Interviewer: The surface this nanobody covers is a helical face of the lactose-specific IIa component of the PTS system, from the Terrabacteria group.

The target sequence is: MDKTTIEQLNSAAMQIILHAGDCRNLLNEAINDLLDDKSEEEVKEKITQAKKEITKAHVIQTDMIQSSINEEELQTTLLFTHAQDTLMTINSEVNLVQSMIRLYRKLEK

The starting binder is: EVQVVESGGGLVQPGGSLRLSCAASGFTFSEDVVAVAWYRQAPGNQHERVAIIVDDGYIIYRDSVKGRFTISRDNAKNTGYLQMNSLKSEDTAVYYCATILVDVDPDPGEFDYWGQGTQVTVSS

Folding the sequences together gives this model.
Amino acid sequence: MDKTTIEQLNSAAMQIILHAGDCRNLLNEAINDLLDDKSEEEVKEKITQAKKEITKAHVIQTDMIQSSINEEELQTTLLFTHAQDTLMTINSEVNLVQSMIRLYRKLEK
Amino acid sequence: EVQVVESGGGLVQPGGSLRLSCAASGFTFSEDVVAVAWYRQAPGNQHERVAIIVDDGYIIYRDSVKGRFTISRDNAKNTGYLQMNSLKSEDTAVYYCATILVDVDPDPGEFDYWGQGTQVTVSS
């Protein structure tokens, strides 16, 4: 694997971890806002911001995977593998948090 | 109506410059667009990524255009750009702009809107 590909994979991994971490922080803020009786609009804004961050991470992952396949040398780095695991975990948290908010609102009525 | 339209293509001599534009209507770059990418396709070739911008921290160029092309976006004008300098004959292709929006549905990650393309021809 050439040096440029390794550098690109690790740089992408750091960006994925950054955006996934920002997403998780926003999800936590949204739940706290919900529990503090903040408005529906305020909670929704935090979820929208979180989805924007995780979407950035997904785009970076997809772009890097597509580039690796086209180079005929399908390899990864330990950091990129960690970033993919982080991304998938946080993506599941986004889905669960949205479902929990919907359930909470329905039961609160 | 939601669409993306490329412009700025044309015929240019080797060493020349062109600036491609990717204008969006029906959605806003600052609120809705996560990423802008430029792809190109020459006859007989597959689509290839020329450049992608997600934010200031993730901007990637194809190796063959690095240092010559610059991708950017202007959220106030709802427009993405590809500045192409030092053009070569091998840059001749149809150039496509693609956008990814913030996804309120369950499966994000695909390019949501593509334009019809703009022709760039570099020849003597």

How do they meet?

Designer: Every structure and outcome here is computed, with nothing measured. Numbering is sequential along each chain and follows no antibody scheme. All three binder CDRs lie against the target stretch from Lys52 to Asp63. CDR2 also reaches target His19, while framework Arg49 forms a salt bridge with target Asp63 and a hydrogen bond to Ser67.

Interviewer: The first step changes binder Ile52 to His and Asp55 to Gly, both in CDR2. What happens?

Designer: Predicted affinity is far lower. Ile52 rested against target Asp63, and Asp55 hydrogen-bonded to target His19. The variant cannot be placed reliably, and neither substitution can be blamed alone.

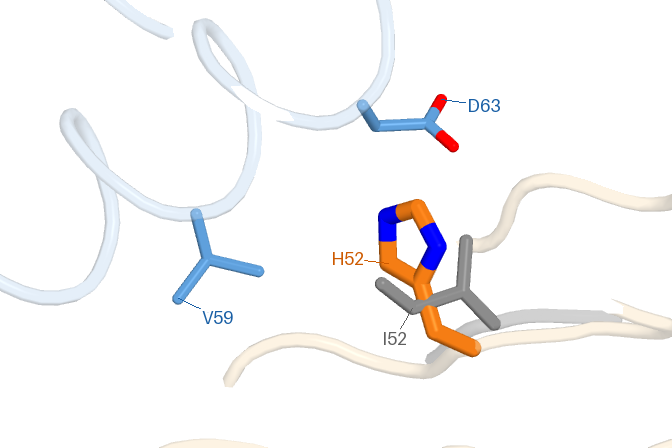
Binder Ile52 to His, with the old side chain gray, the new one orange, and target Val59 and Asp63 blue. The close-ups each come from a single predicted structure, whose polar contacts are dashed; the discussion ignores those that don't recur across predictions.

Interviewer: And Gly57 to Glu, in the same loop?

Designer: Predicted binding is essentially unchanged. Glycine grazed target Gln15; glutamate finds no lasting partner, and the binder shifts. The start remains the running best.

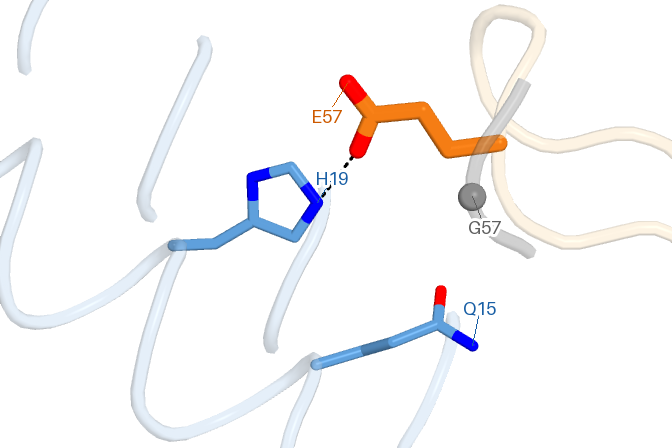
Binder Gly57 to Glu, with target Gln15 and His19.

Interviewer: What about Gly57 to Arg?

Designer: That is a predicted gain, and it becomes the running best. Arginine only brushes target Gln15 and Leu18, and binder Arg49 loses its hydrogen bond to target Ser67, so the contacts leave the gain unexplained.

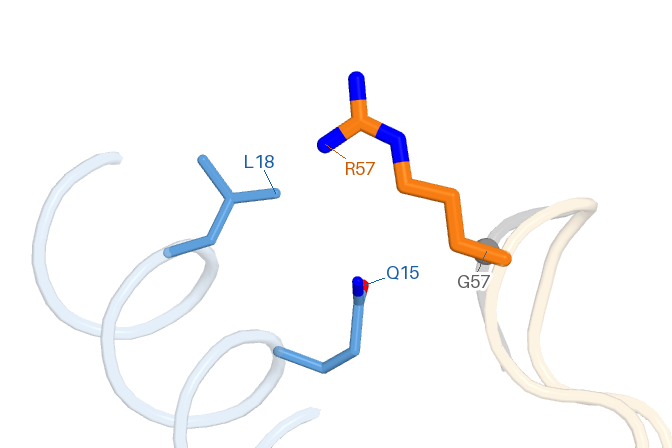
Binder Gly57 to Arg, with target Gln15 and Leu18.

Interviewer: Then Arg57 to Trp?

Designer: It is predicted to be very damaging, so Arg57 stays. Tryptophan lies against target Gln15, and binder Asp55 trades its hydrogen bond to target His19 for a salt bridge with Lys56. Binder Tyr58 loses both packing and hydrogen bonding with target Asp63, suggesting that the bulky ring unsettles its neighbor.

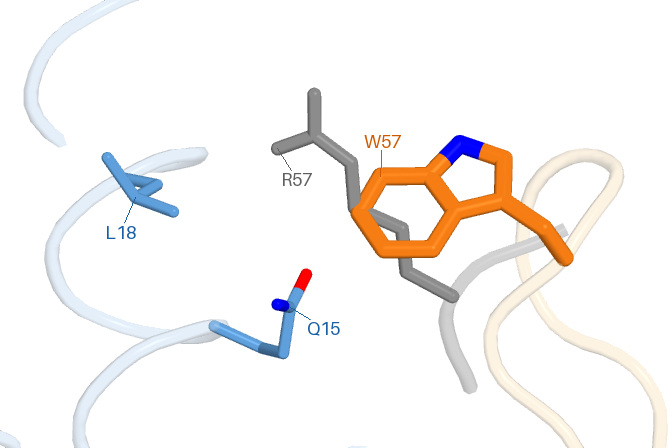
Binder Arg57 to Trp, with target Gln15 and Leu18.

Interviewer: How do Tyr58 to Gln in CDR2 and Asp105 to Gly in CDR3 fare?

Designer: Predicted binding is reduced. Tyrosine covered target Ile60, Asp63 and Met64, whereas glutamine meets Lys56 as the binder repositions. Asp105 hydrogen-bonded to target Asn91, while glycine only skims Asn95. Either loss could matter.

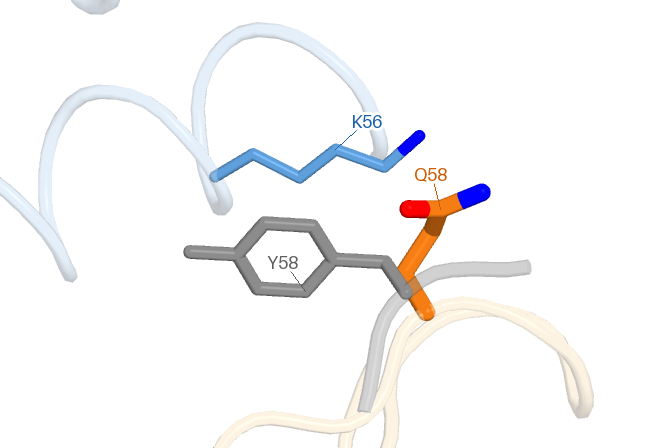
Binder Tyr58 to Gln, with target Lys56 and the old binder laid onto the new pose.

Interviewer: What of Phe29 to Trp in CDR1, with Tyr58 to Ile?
_ _ _ _ _ _ _
Exercise instructions:
Reproduce, exactly and without pictures, the lines above from the one containing "Interviewer: How do" through the last line of the material, both ends included, and nothing more.

Output for this exercise:
Interviewer: How do Tyr58 to Gln in CDR2 and Asp105 to Gly in CDR3 fare?

Designer: Predicted binding is reduced. Tyrosine covered target Ile60, Asp63 and Met64, whereas glutamine meets Lys56 as the binder repositions. Asp105 hydrogen-bonded to target Asn91, while glycine only skims Asn95. Either loss could matter.

Binder Tyr58 to Gln, with target Lys56 and the old binder laid onto the new pose.

Interviewer: What of Phe29 to Trp in CDR1, with Tyr58 to Ile?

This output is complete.